Reprinted from What’s New at Cornell? Press release from the University News Bureau
The human brain is hardwired to prefer the passive voice. A definite predilection for passive constructions has been found by a team of neuroscientists led by Elaine Bao Weiss and W. Strang-Ng, postdoctoral researchers at Cornell University’s Neurosyntax Imaging Laboratory.
“This was totally unexpected,” Bao Weiss said of the findings. “Generations of writers have been advised to prefer the active to the passive, but that’s not how the brain works.”
According to Bao Weiss, the research explains why writers have to be told over and over to prefer the active: their brains expect the passive and respond more quickly to it.

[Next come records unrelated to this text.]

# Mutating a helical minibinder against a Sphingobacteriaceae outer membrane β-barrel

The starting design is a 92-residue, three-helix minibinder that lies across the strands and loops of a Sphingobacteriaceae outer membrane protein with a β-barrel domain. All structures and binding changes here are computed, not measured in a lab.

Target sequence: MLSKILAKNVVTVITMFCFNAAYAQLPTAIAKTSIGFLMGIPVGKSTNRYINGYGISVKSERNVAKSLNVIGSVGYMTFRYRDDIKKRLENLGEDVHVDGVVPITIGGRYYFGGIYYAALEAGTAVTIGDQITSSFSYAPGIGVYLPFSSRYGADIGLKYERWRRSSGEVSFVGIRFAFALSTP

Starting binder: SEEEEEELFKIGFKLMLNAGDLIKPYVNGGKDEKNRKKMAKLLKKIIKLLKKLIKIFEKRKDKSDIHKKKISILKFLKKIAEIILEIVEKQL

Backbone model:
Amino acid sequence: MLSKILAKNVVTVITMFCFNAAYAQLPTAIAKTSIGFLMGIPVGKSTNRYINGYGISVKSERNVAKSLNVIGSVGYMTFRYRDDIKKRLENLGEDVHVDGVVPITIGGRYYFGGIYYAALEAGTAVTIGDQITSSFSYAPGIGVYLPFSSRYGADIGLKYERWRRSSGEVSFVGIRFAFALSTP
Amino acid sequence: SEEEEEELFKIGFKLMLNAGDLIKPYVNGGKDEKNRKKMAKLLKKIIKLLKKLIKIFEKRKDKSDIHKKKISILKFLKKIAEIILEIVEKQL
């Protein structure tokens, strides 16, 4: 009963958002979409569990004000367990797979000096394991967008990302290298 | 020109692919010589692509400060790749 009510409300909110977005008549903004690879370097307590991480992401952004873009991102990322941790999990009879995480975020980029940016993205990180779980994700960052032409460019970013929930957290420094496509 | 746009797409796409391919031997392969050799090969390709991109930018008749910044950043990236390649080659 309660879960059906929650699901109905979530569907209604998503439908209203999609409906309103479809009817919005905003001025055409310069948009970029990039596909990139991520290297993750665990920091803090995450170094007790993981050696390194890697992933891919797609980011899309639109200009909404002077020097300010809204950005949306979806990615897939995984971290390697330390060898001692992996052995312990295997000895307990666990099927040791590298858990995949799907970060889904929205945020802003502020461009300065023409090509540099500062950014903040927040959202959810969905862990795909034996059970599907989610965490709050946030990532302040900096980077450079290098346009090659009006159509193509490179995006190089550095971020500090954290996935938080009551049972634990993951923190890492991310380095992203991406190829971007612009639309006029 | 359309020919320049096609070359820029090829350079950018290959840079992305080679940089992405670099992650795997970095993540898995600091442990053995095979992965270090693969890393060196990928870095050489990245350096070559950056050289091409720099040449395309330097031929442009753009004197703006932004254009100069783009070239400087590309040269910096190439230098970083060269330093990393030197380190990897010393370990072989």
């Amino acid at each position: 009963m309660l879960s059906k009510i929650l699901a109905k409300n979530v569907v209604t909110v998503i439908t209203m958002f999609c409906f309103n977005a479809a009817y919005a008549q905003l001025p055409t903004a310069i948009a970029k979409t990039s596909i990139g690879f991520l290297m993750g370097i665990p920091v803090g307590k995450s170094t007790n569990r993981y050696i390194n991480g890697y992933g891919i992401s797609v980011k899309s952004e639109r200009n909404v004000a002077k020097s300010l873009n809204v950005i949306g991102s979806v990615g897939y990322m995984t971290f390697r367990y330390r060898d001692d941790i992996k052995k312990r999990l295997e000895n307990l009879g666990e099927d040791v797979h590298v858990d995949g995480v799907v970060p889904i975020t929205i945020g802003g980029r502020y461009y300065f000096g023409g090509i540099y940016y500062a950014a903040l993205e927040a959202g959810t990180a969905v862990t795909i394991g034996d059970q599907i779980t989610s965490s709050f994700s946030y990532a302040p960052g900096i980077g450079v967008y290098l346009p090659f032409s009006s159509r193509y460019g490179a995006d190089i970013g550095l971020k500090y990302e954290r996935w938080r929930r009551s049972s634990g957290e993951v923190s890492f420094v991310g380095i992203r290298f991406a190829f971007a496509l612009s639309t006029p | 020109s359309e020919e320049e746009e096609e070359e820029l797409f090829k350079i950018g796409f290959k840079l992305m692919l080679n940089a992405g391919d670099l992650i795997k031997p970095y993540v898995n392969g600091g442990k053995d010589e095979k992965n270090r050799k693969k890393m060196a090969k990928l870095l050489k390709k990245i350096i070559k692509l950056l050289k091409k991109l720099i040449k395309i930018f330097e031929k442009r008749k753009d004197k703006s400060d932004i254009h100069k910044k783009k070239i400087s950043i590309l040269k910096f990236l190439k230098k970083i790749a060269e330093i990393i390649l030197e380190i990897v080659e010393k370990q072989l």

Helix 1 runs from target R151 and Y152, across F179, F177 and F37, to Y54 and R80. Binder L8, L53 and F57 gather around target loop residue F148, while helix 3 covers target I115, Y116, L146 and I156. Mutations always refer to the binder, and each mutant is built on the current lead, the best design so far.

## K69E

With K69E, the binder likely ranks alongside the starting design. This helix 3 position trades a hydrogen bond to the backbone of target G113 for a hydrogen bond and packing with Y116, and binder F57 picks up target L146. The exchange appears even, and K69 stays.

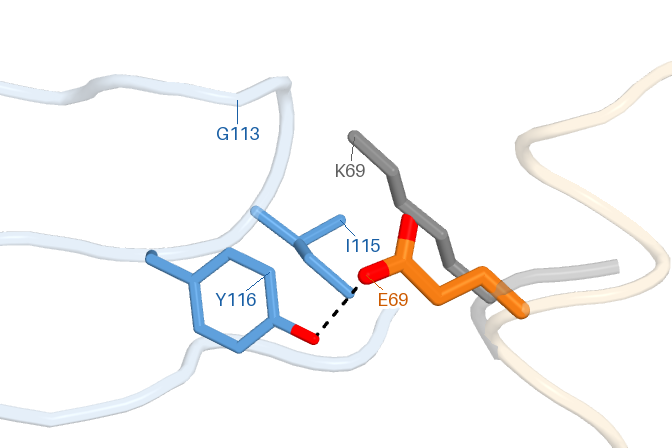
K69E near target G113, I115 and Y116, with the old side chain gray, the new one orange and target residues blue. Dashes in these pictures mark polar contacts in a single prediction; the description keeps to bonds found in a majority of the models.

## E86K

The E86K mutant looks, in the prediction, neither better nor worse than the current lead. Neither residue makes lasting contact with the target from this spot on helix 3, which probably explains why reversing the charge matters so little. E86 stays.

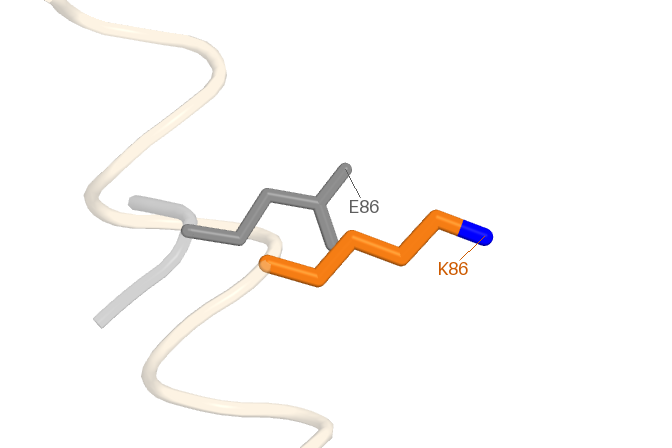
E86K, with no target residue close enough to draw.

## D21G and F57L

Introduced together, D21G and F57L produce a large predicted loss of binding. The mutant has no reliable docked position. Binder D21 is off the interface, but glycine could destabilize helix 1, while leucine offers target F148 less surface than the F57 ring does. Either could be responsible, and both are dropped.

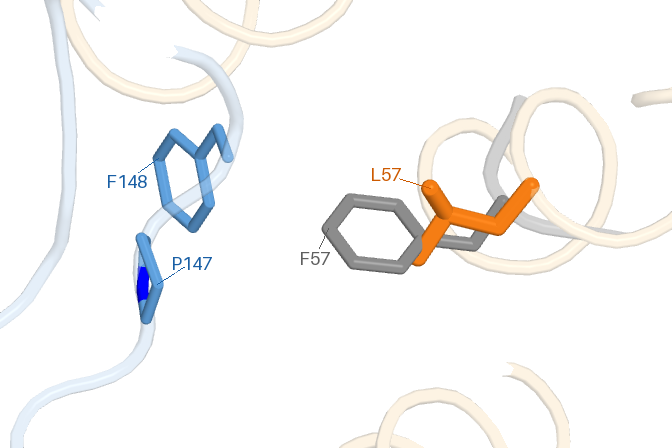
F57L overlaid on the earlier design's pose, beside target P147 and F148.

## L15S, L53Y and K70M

Pointing to evidence from the scholarly literature, she observed, “Even experts like Strunk and White and George Orwell use the passive voice when telling writers to use the active.”
Many a tame sentence of description or exposition can be made lively and emphatic by substituting a transitive in the active voice.
William Strunk, Elements of Style, 1919, p. 24.
[T]he passive voice is wherever possible used in preference to the active…
George Orwell, “Politics and the English Language,” 1946, p. 256.
In a series of double-blind experiments, Bao Weiss and Strang-Ng tied passive syntax to an area of the brain called the lectulus tuberosus, the passivity center. Researchers showed test subjects (n = 143) images ranging from simple dipolar object renditions to complex mulitvariate graphical (CMG) tokens. Subjects were chosen from students in introductory psychology courses, controlling for gender (M = 71; F = 72) and age (mean = 19.3 yrs). They were told they were being tested for associative creativity skills. Seated at computer terminals, subjects were asked to describe what was happening in pictures that appeared fleetingly on the screens (t = 0.5s), and their responses, recorded on webcams, were coded by research assistants who had been told the experiment was designed to test for lexical choices along a concrete-abstract axis. The coders were also asked to mark forms of the verbs to be and to get, as well as occurrences of prepositions. This was explained as a control for accuracy. Then a second team of analysts isolated those specific lexical items associated with passive syntax--the true data being sought--and ran a regression to determine passive validity.
A second group of research subjects (n = 133, M = 60; F = 73; median age 20.1 yrs) was shown blank cards and asked to write a sentence no longer than 15 words describing what would be on the cards if in fact the cards had pictures printed on them. Their written responses were similarly coded and analyzed. Subjects who produced passives did so more quickly than those producing actives (tpassive = 0.6ns; tactive = 0.87ns).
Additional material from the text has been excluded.